----- Available records

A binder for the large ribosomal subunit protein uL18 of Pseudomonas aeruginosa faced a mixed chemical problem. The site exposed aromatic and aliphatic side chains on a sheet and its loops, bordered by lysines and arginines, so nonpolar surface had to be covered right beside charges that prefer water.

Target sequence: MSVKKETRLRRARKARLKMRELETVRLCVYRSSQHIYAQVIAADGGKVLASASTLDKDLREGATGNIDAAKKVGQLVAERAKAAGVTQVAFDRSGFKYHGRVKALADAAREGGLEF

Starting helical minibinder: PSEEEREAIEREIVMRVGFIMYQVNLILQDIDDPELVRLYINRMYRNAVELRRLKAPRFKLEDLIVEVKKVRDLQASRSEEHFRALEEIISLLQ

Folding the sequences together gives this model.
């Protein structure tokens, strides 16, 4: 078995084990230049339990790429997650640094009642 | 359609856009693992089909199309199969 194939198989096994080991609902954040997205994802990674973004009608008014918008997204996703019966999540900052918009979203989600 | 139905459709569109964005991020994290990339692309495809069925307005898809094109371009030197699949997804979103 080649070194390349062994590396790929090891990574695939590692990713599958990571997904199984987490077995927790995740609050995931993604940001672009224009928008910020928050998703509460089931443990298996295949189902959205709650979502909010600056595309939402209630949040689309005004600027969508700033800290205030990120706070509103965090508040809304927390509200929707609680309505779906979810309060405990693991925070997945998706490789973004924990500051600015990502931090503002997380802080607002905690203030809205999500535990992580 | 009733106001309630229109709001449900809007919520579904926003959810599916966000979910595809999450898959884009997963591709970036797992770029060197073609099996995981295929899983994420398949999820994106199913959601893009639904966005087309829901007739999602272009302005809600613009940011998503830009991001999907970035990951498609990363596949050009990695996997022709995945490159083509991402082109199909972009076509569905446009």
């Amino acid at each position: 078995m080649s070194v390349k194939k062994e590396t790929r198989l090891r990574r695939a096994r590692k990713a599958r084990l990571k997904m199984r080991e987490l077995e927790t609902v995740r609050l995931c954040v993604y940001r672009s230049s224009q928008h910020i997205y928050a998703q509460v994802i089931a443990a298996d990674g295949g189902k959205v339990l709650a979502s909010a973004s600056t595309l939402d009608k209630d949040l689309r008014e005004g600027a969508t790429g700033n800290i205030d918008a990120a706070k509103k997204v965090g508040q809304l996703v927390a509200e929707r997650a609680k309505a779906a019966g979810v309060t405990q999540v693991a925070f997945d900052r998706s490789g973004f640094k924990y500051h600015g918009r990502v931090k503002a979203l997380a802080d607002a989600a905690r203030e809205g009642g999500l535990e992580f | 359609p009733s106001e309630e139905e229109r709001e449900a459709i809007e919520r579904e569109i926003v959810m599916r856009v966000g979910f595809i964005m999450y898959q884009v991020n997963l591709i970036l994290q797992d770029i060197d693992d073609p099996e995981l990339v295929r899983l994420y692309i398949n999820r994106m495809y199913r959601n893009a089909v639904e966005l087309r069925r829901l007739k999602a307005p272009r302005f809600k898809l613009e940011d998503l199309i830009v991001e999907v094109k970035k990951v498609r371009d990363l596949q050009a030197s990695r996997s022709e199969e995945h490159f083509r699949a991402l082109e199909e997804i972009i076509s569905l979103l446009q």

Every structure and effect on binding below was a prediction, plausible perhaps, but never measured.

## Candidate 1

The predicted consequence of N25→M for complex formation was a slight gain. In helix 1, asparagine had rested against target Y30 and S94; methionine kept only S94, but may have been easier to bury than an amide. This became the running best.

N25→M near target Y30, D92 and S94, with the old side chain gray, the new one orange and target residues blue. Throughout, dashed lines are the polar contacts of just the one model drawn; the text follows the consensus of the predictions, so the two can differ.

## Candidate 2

----------

Each line of the listing is to be reproduced verbatim.

Task result |
A binder for the large ribosomal subunit protein uL18 of Pseudomonas aeruginosa faced a mixed chemical problem. The site exposed aromatic and aliphatic side chains on a sheet and its loops, bordered by lysines and arginines, so nonpolar surface had to be covered right beside charges that prefer water.

Target sequence: MSVKKETRLRRARKARLKMRELETVRLCVYRSSQHIYAQVIAADGGKVLASASTLDKDLREGATGNIDAAKKVGQLVAERAKAAGVTQVAFDRSGFKYHGRVKALADAAREGGLEF

Starting helical minibinder: PSEEEREAIEREIVMRVGFIMYQVNLILQDIDDPELVRLYINRMYRNAVELRRLKAPRFKLEDLIVEVKKVRDLQASRSEEHFRALEEIISLLQ

Folding the sequences together gives this model.
């Protein structure tokens, strides 16, 4: 078995084990230049339990790429997650640094009642 | 359609856009693992089909199309199969 194939198989096994080991609902954040997205994802990674973004009608008014918008997204996703019966999540900052918009979203989600 | 139905459709569109964005991020994290990339692309495809069925307005898809094109371009030197699949997804979103 080649070194390349062994590396790929090891990574695939590692990713599958990571997904199984987490077995927790995740609050995931993604940001672009224009928008910020928050998703509460089931443990298996295949189902959205709650979502909010600056595309939402209630949040689309005004600027969508700033800290205030990120706070509103965090508040809304927390509200929707609680309505779906979810309060405990693991925070997945998706490789973004924990500051600015990502931090503002997380802080607002905690203030809205999500535990992580 | 009733106001309630229109709001449900809007919520579904926003959810599916966000979910595809999450898959884009997963591709970036797992770029060197073609099996995981295929899983994420398949999820994106199913959601893009639904966005087309829901007739999602272009302005809600613009940011998503830009991001999907970035990951498609990363596949050009990695996997022709995945490159083509991402082109199909972009076509569905446009």
């Amino acid at each position: 078995m080649s070194v390349k194939k062994e590396t790929r198989l090891r990574r695939a096994r590692k990713a599958r084990l990571k997904m199984r080991e987490l077995e927790t609902v995740r609050l995931c954040v993604y940001r672009s230049s224009q928008h910020i997205y928050a998703q509460v994802i089931a443990a298996d990674g295949g189902k959205v339990l709650a979502s909010a973004s600056t595309l939402d009608k209630d949040l689309r008014e005004g600027a969508t790429g700033n800290i205030d918008a990120a706070k509103k997204v965090g508040q809304l996703v927390a509200e929707r997650a609680k309505a779906a019966g979810v309060t405990q999540v693991a925070f997945d900052r998706s490789g973004f640094k924990y500051h600015g918009r990502v931090k503002a979203l997380a802080d607002a989600a905690r203030e809205g009642g999500l535990e992580f | 359609p009733s106001e309630e139905e229109r709001e449900a459709i809007e919520r579904e569109i926003v959810m599916r856009v966000g979910f595809i964005m999450y898959q884009v991020n997963l591709i970036l994290q797992d770029i060197d693992d073609p099996e995981l990339v295929r899983l994420y692309i398949n999820r994106m495809y199913r959601n893009a089909v639904e966005l087309r069925r829901l007739k999602a307005p272009r302005f809600k898809l613009e940011d998503l199309i830009v991001e999907v094109k970035k990951v498609r371009d990363l596949q050009a030197s990695r996997s022709e199969e995945h490159f083509r699949a991402l082109e199909e997804i972009i076509s569905l979103l446009q």

Every structure and effect on binding below was a prediction, plausible perhaps, but never measured.

## Candidate 1

The predicted consequence of N25→M for complex formation was a slight gain. In helix 1, asparagine had rested against target Y30 and S94; methionine kept only S94, but may have been easier to bury than an amide. This became the running best.

N25→M near target Y30, D92 and S94, with the old side chain gray, the new one orange and target residues blue. Throughout, dashed lines are the polar contacts of just the one model drawn; the text follows the consensus of the predictions, so the two can differ.

## Candidate 2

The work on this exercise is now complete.